沈易阳什么都没有再说,只是用被子将自己一裹就睡了。
看着被子里缩成的一团,沈延玉在心里嘆了一口气。
她把门关上也就出去了。
听到关门声,被窝里的沈易阳才痛苦地抱着头,整个人颤抖了起来。
大山顶着惺忪的睡眼过来了,远远地看到沈延玉一脸凝重,他心下也知道出大事了。
「大山你替我去跑一趟天下第一酒楼,请金老闆派些人手给我,替我找一个人。随后我们在武安街的长春楼汇合。」
大山听了她的话,立马拿好信物驾车走了。
沈延玉也去了武安街,相信大山他们一定可以找到那个姑娘。而她则是想去出事的巷子看看。

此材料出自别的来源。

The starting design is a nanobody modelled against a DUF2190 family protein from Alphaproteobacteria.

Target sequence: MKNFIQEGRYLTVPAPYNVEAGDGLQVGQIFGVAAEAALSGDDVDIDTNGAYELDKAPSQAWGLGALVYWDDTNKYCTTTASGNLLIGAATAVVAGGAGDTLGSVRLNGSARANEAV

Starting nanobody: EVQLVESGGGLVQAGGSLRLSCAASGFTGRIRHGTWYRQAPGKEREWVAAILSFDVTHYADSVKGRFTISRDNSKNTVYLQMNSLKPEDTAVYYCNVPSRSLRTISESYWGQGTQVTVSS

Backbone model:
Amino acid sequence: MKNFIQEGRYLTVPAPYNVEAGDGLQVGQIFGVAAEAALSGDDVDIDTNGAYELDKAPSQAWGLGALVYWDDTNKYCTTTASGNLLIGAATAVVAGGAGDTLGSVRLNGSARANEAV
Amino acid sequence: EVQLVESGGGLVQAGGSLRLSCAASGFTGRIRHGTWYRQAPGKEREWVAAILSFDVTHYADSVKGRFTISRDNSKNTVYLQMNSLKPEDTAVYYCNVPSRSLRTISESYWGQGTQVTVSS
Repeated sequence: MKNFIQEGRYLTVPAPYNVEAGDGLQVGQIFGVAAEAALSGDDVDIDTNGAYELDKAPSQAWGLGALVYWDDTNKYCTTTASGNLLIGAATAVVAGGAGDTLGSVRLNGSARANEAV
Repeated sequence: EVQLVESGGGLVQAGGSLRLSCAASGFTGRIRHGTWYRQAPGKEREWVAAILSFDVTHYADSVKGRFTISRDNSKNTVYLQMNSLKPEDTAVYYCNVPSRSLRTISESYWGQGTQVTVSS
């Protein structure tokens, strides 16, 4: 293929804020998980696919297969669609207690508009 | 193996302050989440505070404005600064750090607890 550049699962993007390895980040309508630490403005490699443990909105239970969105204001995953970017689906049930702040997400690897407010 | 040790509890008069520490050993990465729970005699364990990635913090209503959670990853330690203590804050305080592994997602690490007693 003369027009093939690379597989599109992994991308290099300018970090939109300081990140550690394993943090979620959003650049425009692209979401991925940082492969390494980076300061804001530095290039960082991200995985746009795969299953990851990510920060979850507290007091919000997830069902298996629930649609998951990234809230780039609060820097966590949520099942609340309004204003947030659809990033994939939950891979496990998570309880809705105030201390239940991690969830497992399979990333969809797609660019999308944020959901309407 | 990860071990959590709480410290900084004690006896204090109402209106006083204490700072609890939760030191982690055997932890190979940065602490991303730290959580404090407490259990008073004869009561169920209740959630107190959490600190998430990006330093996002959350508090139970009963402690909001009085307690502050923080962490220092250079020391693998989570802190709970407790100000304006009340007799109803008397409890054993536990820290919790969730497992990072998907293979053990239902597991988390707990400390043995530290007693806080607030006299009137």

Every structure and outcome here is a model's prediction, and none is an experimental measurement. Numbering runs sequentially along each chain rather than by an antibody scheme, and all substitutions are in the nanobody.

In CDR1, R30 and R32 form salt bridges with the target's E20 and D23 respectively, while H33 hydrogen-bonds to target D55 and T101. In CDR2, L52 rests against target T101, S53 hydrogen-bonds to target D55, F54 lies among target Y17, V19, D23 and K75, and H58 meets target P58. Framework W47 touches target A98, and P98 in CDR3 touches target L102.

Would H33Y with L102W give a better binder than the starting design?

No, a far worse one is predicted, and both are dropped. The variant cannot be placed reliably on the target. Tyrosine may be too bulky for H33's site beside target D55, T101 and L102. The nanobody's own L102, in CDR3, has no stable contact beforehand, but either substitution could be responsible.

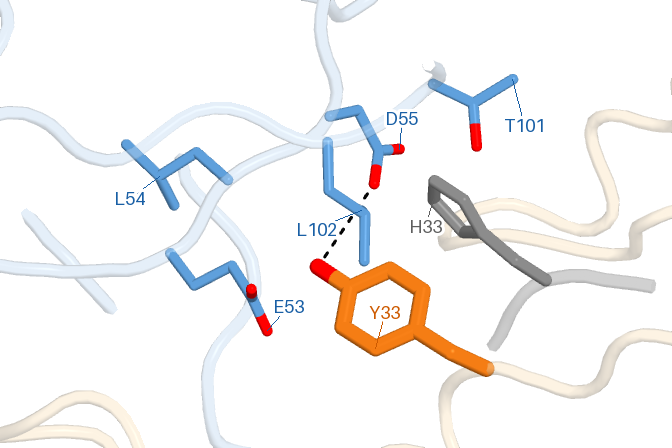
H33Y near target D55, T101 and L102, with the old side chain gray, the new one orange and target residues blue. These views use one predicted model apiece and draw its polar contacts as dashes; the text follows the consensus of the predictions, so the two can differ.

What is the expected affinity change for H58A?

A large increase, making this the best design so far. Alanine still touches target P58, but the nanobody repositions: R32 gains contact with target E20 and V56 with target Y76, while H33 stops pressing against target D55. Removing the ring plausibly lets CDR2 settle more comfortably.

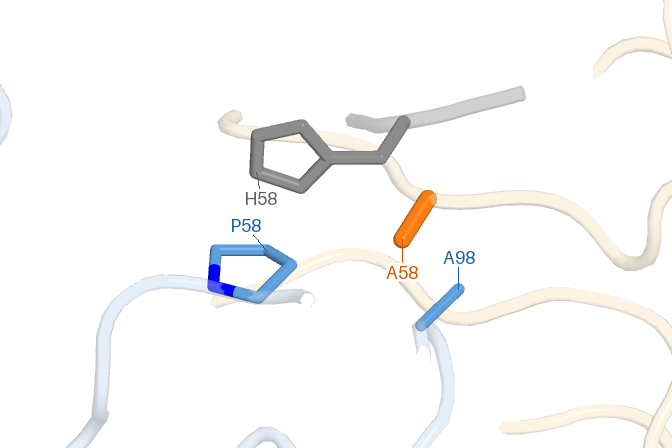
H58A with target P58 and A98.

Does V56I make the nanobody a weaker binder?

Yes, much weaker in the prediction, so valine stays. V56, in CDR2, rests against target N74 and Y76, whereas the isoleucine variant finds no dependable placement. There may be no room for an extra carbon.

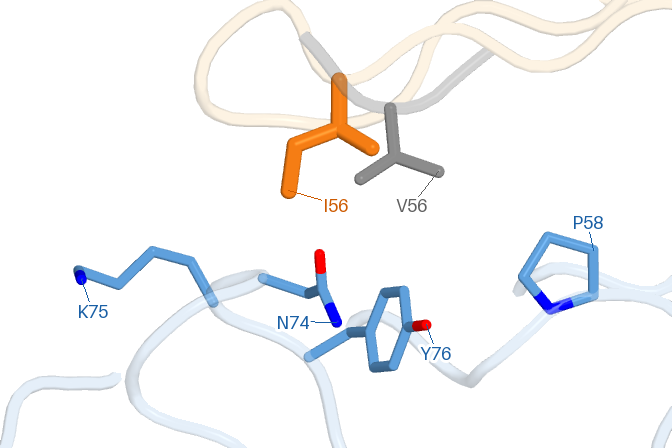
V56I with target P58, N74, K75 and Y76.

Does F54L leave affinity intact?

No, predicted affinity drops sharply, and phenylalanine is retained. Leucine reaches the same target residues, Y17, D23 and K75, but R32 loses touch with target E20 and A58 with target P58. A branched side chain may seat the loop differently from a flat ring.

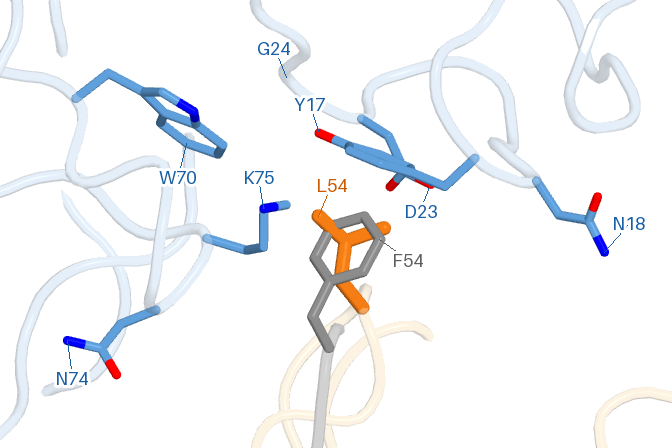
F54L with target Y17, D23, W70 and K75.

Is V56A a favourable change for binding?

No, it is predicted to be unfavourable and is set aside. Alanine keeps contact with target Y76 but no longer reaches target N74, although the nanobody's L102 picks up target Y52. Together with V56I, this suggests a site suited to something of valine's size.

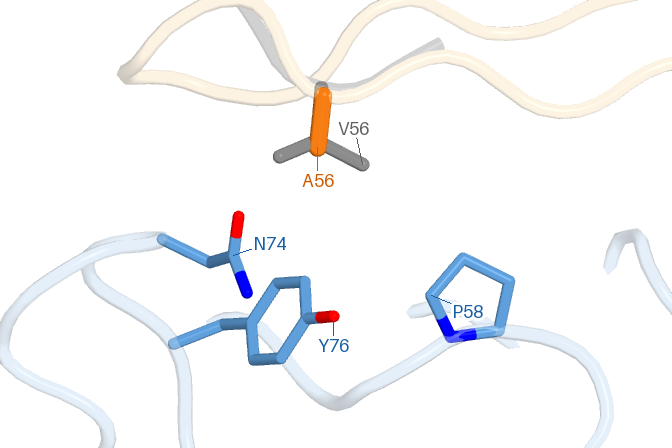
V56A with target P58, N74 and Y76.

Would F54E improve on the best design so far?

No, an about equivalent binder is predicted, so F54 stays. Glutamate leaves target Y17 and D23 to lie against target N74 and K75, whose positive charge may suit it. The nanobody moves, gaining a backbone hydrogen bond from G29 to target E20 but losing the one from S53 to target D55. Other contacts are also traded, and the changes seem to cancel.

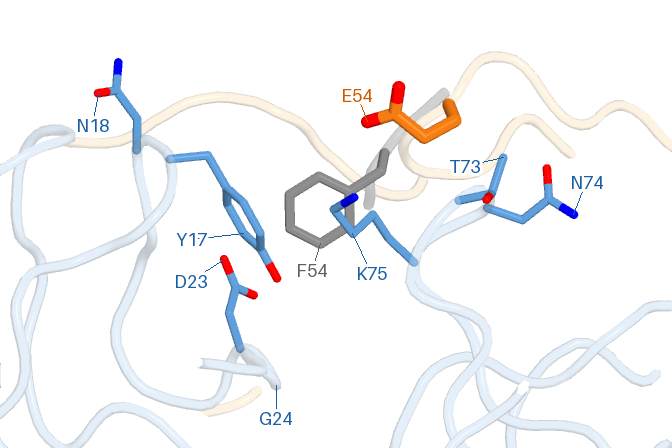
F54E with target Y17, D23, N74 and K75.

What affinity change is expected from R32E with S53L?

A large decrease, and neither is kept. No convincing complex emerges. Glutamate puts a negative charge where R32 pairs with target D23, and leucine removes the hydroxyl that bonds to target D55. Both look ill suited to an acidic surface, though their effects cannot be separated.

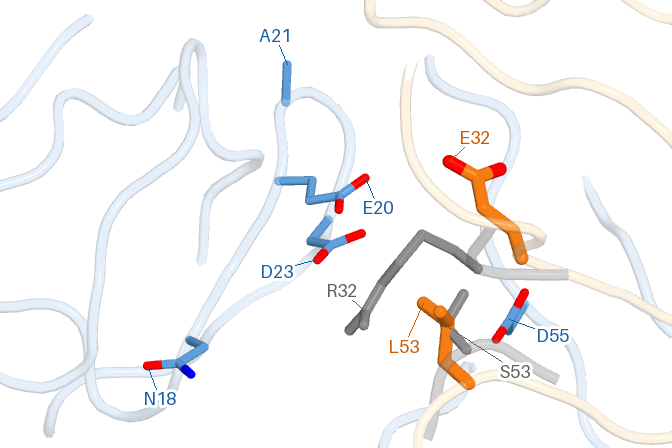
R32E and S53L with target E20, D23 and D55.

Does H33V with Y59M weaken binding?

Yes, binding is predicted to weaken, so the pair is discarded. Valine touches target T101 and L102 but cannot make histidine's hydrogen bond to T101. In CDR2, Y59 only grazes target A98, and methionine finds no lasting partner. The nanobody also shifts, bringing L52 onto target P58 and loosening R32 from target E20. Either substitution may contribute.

等她到了事发地时,时不时还有人路过的时候冲巷子处指指点点,地上的血迹还没有清理干净。
她随手拉住了一个过路人:「大哥,我想问问这儿怎么有血啊?」
那路人也只以为她是个来凑热闹的,就随口说了:「刚刚这儿杀人了,好像是哪个大老爷家的公子,反正来了好多官兵。不过你来晚了,尸体都抬走了,没什么可瞧的了。」
沈延玉道了一声谢,眉头却微微皱起。她本还抱有一丝侥倖,没准儿那个郭义礼还活着。如今看来这事是真的闹大了。
这里看不出什么了,她也只好去了长春楼。不多时,大山和十几个仆从就带着一个十六七岁的姑娘进来了。